--- Task requirements ---
Each line from the one containing "G106D, with no" to the end of the entries is to be repeated exactly, and no other line.

━━ Information provided

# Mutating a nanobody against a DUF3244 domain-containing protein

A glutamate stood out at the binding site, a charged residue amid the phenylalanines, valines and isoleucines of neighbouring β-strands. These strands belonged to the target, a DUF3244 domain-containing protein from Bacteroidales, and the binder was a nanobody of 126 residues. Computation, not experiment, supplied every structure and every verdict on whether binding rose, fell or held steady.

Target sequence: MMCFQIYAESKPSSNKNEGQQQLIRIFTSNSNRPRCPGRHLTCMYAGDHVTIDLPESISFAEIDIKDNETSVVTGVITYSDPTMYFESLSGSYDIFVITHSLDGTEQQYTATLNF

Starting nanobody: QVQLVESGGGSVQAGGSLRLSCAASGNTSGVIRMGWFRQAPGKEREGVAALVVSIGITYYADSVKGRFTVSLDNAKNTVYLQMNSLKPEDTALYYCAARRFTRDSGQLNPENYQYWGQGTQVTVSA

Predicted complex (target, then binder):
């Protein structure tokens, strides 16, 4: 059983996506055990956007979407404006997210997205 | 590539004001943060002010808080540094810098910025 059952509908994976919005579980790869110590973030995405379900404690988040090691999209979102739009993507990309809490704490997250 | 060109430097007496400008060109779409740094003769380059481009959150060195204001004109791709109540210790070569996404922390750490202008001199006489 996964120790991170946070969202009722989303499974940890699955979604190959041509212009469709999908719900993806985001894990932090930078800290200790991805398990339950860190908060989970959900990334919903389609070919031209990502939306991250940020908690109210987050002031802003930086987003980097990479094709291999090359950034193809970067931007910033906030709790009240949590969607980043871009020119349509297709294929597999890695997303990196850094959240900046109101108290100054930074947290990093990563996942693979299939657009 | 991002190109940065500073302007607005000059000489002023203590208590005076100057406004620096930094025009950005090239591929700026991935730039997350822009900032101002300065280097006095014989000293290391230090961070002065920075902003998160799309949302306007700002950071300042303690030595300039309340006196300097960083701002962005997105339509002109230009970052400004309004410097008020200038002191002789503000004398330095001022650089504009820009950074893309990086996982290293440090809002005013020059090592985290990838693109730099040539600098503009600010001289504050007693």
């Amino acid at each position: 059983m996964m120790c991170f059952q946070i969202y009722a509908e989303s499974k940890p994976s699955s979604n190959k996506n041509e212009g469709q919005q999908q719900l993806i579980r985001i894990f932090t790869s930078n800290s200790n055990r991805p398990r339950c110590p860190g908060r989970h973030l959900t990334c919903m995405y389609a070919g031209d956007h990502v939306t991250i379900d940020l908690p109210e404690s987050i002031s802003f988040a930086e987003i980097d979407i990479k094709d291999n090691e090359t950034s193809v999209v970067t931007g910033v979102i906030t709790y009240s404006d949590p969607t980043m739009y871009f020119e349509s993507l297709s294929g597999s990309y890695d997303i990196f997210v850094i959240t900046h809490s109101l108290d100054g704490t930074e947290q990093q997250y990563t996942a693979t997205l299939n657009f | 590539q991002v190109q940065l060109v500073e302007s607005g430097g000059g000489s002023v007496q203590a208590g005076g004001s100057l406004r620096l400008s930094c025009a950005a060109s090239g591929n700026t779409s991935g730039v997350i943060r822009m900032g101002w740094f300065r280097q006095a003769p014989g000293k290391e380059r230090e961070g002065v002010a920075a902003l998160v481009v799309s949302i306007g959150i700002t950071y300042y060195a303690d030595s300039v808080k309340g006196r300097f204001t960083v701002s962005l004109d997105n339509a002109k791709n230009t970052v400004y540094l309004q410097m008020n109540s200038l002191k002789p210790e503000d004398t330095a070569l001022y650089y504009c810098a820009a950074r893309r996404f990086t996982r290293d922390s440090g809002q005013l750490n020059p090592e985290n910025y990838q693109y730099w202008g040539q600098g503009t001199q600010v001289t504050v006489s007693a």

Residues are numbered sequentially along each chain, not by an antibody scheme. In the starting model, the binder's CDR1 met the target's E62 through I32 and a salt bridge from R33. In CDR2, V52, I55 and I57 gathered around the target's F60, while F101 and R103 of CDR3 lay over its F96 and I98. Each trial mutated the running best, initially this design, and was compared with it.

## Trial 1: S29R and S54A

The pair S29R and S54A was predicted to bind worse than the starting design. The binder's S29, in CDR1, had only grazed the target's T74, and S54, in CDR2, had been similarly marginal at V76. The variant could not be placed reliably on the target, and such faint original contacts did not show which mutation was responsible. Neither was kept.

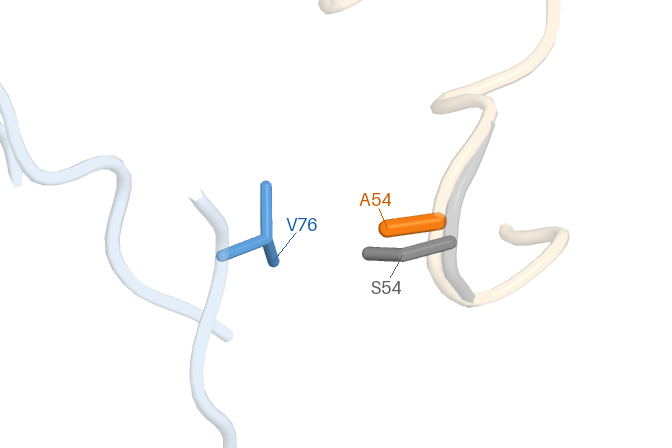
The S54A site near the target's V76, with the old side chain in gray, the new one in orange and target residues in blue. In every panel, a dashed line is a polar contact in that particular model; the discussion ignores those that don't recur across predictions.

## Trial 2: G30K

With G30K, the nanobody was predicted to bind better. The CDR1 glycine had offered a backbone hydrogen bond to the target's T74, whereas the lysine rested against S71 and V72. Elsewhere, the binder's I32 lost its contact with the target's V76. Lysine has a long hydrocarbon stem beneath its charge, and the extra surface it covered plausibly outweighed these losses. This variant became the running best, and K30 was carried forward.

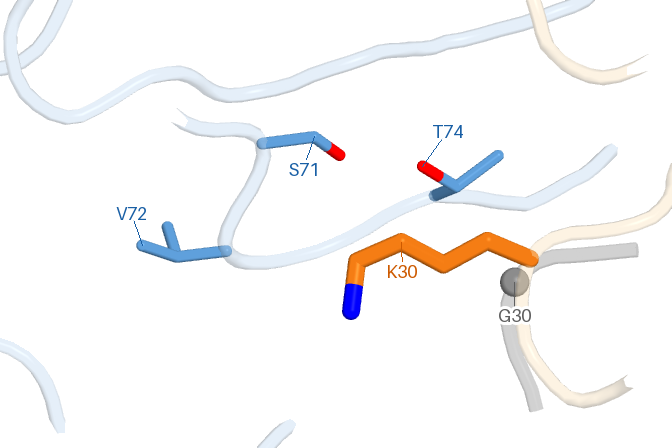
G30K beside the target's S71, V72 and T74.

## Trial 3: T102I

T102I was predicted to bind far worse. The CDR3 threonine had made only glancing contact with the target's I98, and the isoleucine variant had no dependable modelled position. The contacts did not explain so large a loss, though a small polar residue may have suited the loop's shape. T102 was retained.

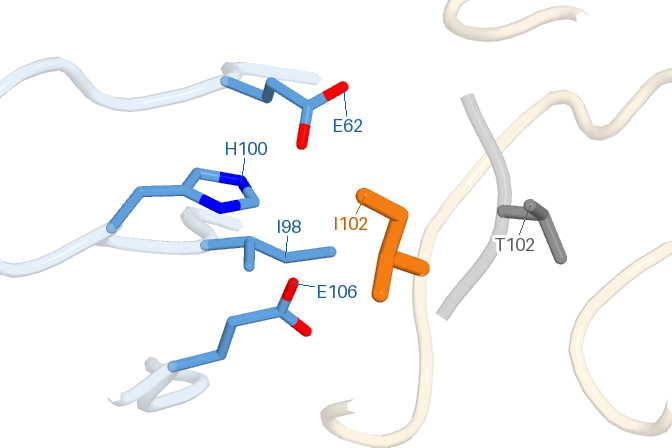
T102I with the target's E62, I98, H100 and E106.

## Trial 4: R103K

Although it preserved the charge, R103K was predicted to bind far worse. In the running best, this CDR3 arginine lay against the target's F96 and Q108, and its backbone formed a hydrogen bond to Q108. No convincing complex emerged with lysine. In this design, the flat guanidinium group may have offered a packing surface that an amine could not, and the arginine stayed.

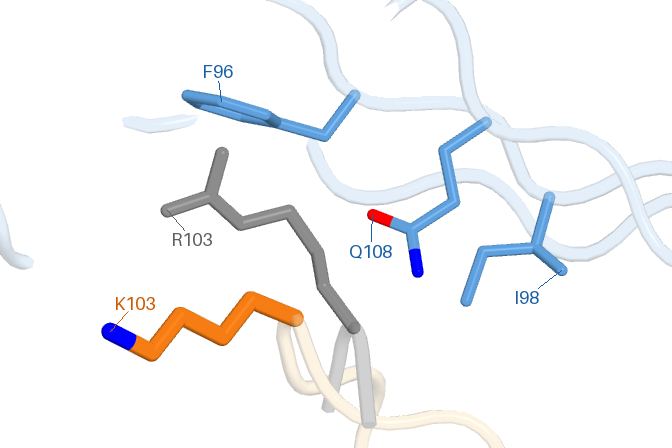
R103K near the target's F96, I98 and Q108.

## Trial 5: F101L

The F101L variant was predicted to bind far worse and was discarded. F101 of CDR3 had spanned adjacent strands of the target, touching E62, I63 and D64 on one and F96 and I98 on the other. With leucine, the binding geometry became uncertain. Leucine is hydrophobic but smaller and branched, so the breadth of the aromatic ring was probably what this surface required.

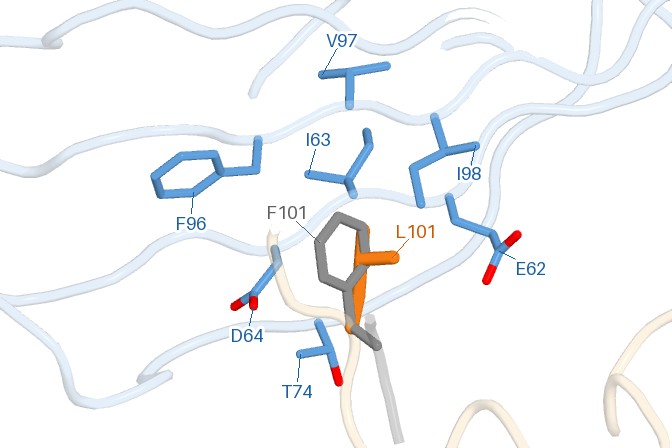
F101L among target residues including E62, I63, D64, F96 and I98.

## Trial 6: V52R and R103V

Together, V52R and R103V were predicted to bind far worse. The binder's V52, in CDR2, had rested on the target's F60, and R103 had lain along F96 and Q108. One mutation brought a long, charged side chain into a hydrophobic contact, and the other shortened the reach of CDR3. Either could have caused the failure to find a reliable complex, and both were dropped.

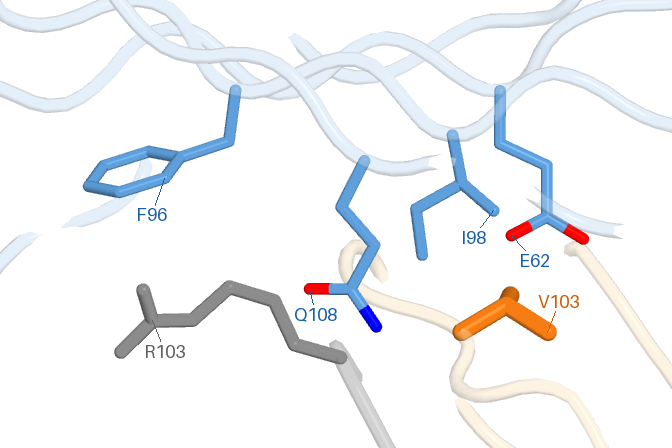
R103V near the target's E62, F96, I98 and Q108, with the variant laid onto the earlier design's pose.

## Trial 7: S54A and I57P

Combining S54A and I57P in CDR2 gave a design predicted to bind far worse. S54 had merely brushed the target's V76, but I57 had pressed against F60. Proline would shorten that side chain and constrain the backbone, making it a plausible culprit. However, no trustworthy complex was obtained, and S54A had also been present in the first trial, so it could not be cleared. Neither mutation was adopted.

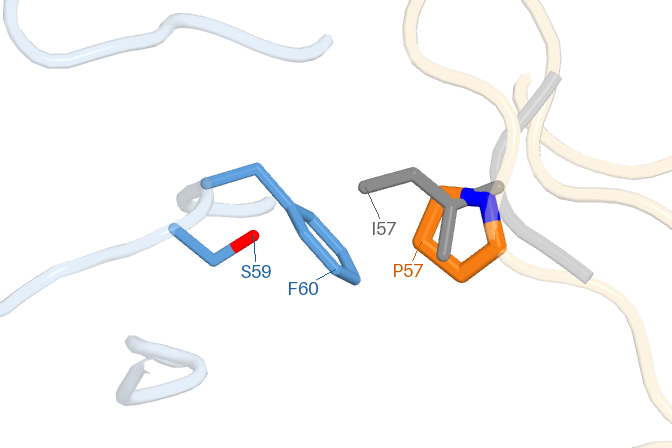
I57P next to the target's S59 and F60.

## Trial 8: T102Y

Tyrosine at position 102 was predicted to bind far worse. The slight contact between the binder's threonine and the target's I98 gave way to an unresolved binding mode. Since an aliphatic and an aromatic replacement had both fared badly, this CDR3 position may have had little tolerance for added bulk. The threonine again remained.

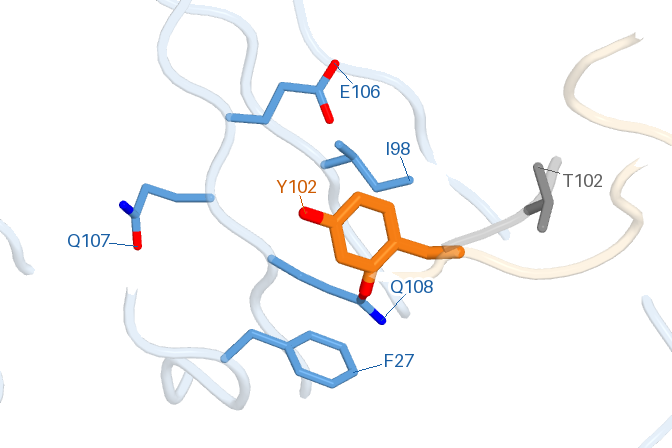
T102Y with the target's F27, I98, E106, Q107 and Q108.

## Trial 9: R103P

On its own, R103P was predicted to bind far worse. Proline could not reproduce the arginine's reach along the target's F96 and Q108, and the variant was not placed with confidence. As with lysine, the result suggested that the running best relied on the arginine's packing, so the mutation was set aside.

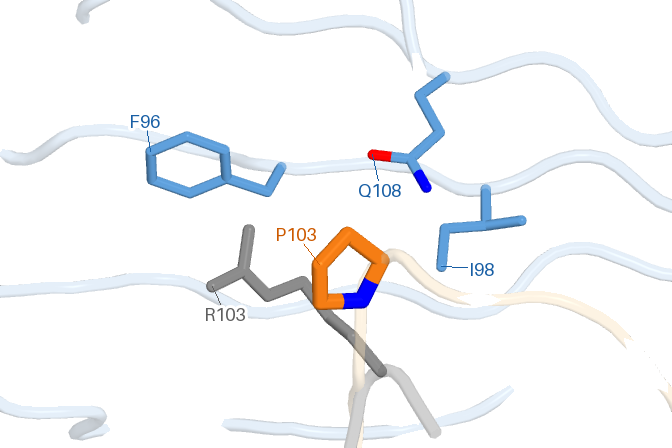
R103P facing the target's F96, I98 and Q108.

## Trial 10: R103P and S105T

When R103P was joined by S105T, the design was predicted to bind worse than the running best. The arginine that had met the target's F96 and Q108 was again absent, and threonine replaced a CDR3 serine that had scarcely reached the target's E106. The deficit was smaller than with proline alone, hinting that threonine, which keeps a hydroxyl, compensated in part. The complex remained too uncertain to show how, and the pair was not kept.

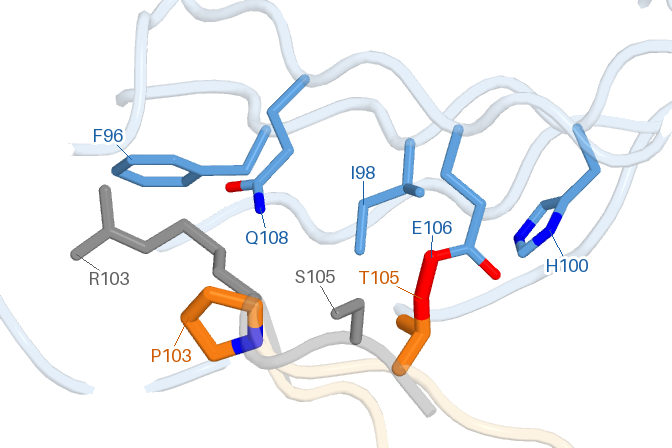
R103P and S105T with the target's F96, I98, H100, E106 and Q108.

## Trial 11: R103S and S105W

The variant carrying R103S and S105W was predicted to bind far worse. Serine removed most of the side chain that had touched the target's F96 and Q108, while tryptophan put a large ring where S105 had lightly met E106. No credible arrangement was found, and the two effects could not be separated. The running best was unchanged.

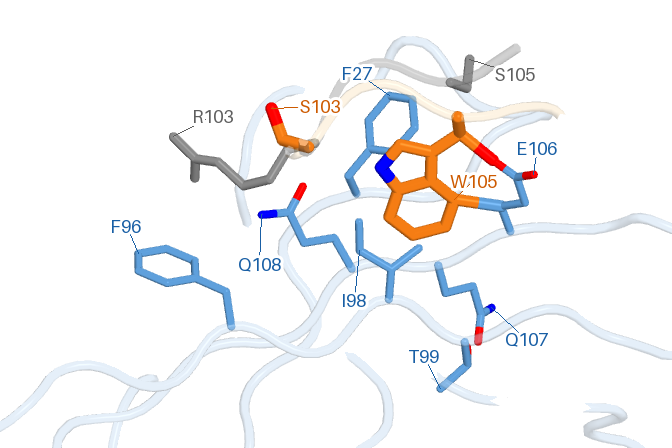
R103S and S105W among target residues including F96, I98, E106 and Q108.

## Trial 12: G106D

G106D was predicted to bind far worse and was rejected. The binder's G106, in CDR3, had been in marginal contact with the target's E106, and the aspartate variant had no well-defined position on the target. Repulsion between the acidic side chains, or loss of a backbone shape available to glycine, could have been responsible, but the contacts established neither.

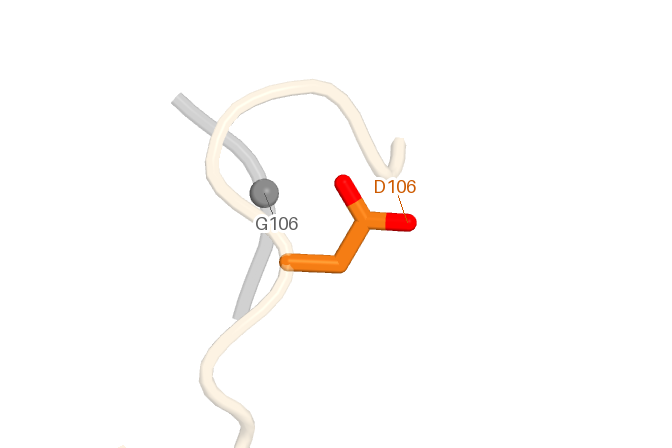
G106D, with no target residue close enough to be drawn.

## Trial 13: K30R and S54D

━━━━

--- Completed task ---
G106D, with no target residue close enough to be drawn.

## Trial 13: K30R and S54D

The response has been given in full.